Valeria melihat wajah Rachel semakin pucat " Ada apa denganmu, Nak?" tanya Valeria mendekati Rachel.


" Entahlah Aunty, Kepala ku pusing dan perutku terasa nyeri" jawab Rachel dengan suara lirih.hingga Rachel terkulai lemah dan jatuh pingsan, Untungnya saja Valeria berdiri di hadapannya.dan menahan tubuh Rachel.


"Oliver!... cepat bawa adikmu ke kamarnya!"Hardik Valeria yang menjadi panik melihat Rachel terkulai lemah tak berdaya.


Oliver segera menggendong Rachel dan membawa ke kamar tamu yang sekarang di tempati oleh Rachel, Valeria mengikuti Oliver dari belakang wajahnya terlihat panik. begitu juga dengan Orion


" Ada apa Ini?" Tanya Anson melihat Rachel terkulai tak berdaya sedang di gendong Oliver.


"Entahlah uncle " Jawab Oliver sekenanya dan melangkahkan kakinya menuju kamar tamu.


Evita segera menghubungi Alena, Dokter keluarga Agam, yang di percayakan memeriksa menantu perempuan keluarga Agam .


Perlahan-Lahan Oliver menaruh Tubuh Rachel di atas tempat tidur. Semua tampak cemas menatap Rachel.


Evita menanti Elena di depan pintu Mansion.


Setelah sepuluh menit berlalu, Dokter Alena datang.


" Nyonya Evita, selamat siang" sapa Alena.


" Ayo... Dokter Tolong putriku?" ucap Evita menggandeng tangan Alena.

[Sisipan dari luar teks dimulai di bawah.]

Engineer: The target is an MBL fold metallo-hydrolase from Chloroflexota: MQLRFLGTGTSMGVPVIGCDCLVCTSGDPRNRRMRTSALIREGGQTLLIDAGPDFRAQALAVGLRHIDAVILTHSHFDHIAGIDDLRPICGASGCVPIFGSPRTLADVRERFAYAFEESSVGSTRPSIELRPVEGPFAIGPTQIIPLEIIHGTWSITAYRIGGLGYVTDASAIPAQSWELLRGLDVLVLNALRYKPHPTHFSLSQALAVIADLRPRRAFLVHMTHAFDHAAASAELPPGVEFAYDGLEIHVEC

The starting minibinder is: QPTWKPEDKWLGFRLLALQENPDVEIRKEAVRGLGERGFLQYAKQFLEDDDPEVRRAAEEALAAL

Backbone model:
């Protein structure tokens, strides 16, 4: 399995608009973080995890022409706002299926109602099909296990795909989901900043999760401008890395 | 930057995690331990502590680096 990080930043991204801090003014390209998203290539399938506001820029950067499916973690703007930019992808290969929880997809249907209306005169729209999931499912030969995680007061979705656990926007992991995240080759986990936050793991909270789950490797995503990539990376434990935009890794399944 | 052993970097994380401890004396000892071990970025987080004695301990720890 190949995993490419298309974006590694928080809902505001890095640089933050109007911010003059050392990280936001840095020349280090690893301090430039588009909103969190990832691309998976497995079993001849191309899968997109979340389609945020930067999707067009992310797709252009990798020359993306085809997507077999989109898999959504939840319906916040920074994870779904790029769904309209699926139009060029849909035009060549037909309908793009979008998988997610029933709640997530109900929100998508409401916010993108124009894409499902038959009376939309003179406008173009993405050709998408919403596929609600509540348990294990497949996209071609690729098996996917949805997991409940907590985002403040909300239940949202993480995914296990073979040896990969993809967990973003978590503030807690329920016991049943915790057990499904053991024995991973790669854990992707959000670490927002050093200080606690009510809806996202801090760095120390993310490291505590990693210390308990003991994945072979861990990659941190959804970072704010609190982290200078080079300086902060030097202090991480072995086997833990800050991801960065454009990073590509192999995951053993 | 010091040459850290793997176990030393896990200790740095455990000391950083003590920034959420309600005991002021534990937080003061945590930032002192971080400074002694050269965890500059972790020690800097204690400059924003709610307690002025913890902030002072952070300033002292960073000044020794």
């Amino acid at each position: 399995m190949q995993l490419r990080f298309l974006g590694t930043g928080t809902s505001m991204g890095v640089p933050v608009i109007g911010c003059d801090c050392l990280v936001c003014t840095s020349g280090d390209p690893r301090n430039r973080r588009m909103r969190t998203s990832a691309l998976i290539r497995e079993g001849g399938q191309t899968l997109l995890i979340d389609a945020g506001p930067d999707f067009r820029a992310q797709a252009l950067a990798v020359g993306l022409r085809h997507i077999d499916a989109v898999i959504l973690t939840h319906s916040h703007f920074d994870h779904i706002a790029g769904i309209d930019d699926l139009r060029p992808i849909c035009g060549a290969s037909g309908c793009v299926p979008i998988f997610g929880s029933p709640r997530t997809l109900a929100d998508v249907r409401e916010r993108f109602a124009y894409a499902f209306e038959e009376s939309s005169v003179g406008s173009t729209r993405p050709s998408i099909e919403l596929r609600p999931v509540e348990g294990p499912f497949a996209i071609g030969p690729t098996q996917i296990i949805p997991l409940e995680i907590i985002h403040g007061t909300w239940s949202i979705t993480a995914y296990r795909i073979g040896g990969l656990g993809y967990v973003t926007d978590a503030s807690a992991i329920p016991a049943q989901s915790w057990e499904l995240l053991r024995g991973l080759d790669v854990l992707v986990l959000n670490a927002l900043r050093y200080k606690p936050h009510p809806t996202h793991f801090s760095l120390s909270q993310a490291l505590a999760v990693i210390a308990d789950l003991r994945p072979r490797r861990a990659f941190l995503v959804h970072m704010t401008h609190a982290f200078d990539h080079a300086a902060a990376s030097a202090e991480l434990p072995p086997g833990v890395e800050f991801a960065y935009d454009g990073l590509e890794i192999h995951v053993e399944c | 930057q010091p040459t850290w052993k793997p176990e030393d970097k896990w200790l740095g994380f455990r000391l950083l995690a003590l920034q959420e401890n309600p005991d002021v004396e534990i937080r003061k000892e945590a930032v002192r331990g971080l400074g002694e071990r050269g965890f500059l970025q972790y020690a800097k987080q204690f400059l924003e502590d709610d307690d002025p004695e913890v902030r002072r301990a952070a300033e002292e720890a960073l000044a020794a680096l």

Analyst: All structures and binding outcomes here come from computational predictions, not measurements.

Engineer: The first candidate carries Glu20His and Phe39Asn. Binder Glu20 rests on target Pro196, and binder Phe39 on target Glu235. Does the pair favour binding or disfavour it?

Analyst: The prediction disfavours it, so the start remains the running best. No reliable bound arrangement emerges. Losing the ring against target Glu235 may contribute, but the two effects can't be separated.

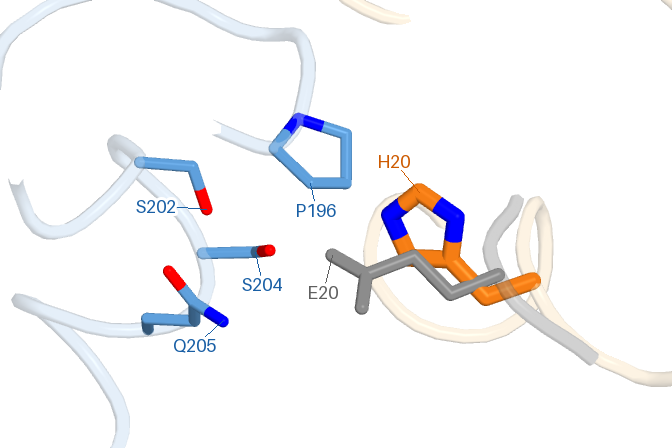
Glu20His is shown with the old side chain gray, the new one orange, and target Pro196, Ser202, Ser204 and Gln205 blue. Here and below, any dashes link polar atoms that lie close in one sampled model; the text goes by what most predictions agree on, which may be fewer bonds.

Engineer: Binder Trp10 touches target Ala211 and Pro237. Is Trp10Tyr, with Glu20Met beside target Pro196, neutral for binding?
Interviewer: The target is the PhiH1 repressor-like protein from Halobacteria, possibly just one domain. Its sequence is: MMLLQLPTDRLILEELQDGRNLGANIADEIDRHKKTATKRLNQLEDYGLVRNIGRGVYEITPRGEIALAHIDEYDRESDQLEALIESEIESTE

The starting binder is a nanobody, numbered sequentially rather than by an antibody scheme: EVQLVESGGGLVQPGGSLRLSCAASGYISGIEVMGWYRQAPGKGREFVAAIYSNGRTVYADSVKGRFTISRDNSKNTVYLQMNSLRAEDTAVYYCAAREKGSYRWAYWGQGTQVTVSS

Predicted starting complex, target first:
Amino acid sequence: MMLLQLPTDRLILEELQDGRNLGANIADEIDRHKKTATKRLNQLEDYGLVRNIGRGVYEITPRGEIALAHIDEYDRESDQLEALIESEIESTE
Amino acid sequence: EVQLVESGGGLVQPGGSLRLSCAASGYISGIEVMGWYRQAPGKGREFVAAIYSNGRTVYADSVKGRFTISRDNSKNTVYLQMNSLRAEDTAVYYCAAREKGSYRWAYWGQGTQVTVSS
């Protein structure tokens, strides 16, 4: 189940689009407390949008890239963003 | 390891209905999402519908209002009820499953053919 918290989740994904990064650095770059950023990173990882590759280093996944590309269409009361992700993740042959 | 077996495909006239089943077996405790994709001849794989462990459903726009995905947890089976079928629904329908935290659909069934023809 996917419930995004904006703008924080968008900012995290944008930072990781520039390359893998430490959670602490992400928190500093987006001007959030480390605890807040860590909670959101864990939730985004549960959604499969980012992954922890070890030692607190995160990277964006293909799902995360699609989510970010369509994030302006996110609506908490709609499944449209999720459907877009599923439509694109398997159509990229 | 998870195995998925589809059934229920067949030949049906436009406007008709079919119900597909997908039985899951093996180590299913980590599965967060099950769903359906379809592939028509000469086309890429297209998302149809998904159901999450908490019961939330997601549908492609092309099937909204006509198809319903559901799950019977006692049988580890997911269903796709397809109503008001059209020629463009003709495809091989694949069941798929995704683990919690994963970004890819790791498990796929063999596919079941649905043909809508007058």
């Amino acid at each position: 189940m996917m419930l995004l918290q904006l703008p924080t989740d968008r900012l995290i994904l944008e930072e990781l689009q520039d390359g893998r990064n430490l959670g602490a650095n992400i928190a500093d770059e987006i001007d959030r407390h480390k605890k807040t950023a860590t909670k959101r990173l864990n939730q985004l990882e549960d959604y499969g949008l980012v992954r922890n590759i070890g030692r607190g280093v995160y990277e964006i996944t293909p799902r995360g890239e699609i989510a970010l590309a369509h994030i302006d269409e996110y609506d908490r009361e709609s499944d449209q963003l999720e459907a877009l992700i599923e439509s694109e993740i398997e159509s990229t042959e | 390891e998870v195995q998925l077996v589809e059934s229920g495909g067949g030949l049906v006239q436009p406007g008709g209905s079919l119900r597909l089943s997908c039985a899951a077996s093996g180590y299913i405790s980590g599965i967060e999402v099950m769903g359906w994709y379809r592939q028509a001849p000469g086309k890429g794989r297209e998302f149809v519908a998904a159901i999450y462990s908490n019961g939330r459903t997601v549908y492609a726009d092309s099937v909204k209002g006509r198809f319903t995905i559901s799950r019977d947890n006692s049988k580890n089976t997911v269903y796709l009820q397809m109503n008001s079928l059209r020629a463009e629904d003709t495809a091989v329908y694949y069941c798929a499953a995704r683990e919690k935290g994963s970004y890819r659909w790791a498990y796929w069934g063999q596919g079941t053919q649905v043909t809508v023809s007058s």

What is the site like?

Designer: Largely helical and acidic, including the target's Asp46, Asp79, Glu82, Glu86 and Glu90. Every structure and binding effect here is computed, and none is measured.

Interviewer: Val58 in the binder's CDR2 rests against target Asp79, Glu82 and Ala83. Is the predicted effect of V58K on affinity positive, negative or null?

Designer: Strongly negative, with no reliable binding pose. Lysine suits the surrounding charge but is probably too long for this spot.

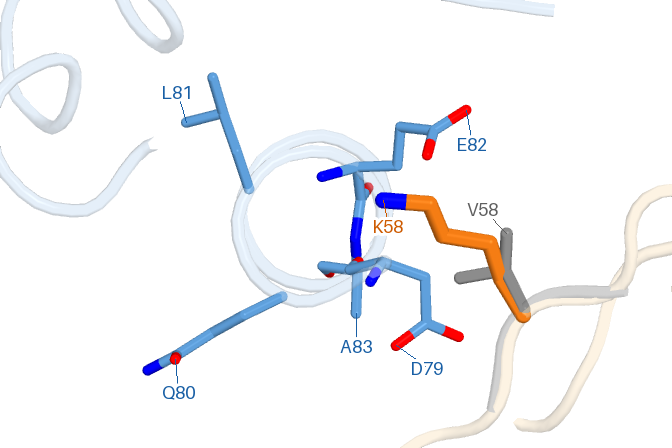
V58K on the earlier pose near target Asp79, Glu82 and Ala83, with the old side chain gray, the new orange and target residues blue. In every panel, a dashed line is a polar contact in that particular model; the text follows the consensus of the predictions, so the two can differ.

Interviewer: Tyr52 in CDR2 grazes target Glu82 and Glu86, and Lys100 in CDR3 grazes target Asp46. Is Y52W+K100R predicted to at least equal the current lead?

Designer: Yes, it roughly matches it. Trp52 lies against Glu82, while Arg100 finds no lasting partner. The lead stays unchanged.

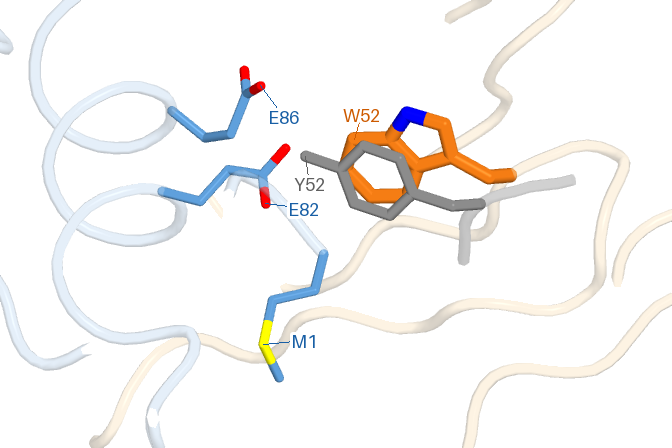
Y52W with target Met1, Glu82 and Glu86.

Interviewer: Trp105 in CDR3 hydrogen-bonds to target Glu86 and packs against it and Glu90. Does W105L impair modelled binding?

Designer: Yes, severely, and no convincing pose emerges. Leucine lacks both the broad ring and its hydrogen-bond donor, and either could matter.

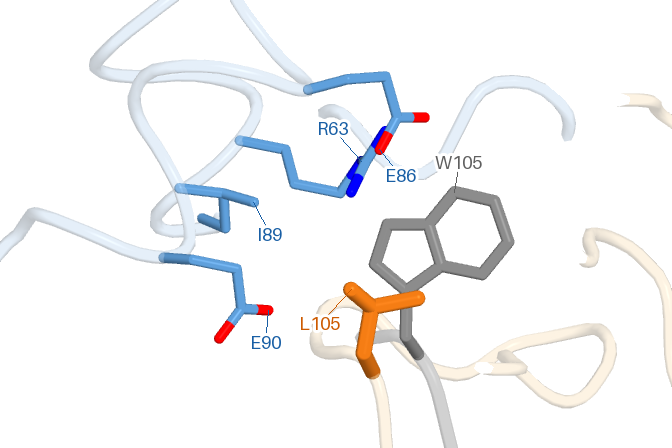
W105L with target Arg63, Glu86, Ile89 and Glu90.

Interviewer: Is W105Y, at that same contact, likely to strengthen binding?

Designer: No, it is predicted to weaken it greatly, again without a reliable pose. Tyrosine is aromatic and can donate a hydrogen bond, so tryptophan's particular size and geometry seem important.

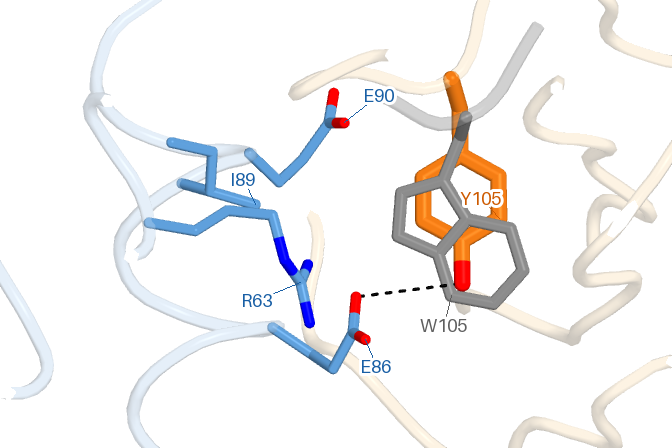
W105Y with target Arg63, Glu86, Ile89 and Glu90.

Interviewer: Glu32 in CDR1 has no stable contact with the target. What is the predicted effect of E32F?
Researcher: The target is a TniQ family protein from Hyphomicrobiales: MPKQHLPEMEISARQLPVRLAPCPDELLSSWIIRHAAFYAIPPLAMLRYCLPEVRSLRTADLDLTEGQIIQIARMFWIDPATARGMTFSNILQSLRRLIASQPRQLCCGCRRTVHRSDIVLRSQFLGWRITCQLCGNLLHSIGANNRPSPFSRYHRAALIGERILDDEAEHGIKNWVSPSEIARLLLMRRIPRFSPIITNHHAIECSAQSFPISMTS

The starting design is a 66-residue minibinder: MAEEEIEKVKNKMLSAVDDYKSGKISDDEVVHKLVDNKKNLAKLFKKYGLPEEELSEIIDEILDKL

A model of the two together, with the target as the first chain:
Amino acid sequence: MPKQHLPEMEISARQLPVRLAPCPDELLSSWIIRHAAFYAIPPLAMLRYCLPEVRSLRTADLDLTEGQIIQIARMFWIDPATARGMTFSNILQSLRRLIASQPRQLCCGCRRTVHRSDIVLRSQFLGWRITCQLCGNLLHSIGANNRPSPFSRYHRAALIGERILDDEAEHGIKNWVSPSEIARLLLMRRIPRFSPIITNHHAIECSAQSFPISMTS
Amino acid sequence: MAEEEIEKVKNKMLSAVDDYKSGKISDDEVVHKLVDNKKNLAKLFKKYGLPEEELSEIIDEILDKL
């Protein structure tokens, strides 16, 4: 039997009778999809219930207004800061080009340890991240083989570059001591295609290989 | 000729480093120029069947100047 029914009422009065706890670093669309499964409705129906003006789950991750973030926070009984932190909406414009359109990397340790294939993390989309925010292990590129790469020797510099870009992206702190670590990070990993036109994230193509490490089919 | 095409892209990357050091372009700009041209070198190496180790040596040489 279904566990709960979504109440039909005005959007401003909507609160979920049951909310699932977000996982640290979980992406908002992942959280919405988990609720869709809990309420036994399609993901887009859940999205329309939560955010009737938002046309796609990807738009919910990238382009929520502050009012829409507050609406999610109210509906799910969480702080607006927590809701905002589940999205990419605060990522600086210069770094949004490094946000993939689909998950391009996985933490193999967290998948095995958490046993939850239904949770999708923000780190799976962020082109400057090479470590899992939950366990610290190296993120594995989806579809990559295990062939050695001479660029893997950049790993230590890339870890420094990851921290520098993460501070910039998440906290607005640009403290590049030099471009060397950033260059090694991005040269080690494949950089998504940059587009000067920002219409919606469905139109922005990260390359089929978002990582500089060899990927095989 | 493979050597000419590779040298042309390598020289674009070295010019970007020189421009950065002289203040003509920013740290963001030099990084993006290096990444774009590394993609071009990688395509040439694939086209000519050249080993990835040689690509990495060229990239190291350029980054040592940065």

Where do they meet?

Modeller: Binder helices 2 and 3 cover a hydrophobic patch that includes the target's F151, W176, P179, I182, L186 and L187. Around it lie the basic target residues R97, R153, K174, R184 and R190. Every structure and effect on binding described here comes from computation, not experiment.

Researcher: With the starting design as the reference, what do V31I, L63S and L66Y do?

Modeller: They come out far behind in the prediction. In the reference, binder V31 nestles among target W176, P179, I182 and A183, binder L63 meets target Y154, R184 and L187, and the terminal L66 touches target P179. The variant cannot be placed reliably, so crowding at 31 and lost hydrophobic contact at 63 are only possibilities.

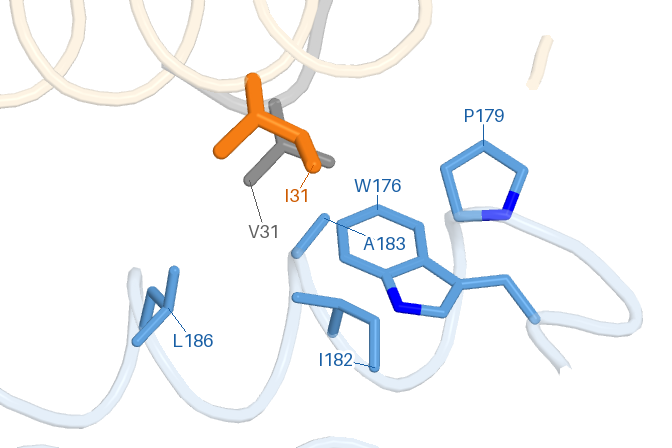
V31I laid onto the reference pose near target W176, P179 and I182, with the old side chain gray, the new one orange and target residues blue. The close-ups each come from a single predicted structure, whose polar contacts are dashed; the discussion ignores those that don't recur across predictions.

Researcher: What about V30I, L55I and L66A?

Alena Terheran-heran dengan sikap Evita.


"Tesoro... sta arrivando la dottoressa Alena(Sayang... Dokter Alena datang)" Ucap Evita pada suaminya.


Dokter Alena memeriksa denyut Nadi Rachel. sambil menatap wajah Rachel.


Wajahnya cantik sekali, siapa wanita muda ini? apa kah wanita ini menantu keluarga Agam ?, Alena.


Ansel yang mendengar Rachel jatuh pingsan segera pergi ke arah Kamar yang di tempati Rachel.


.


" Bagaimana kondisinya? mengapa putri ku bisa jatuh pingsan?" Racau Ansel.


Dokter Alena tersenyum mendengar ocehan Ansel.


"Tuan Ansel, Putri Anda..."


"Ada apa dengan putriku...apa yang terjadi dengan putri ku" Anson memotong ucapan Alena .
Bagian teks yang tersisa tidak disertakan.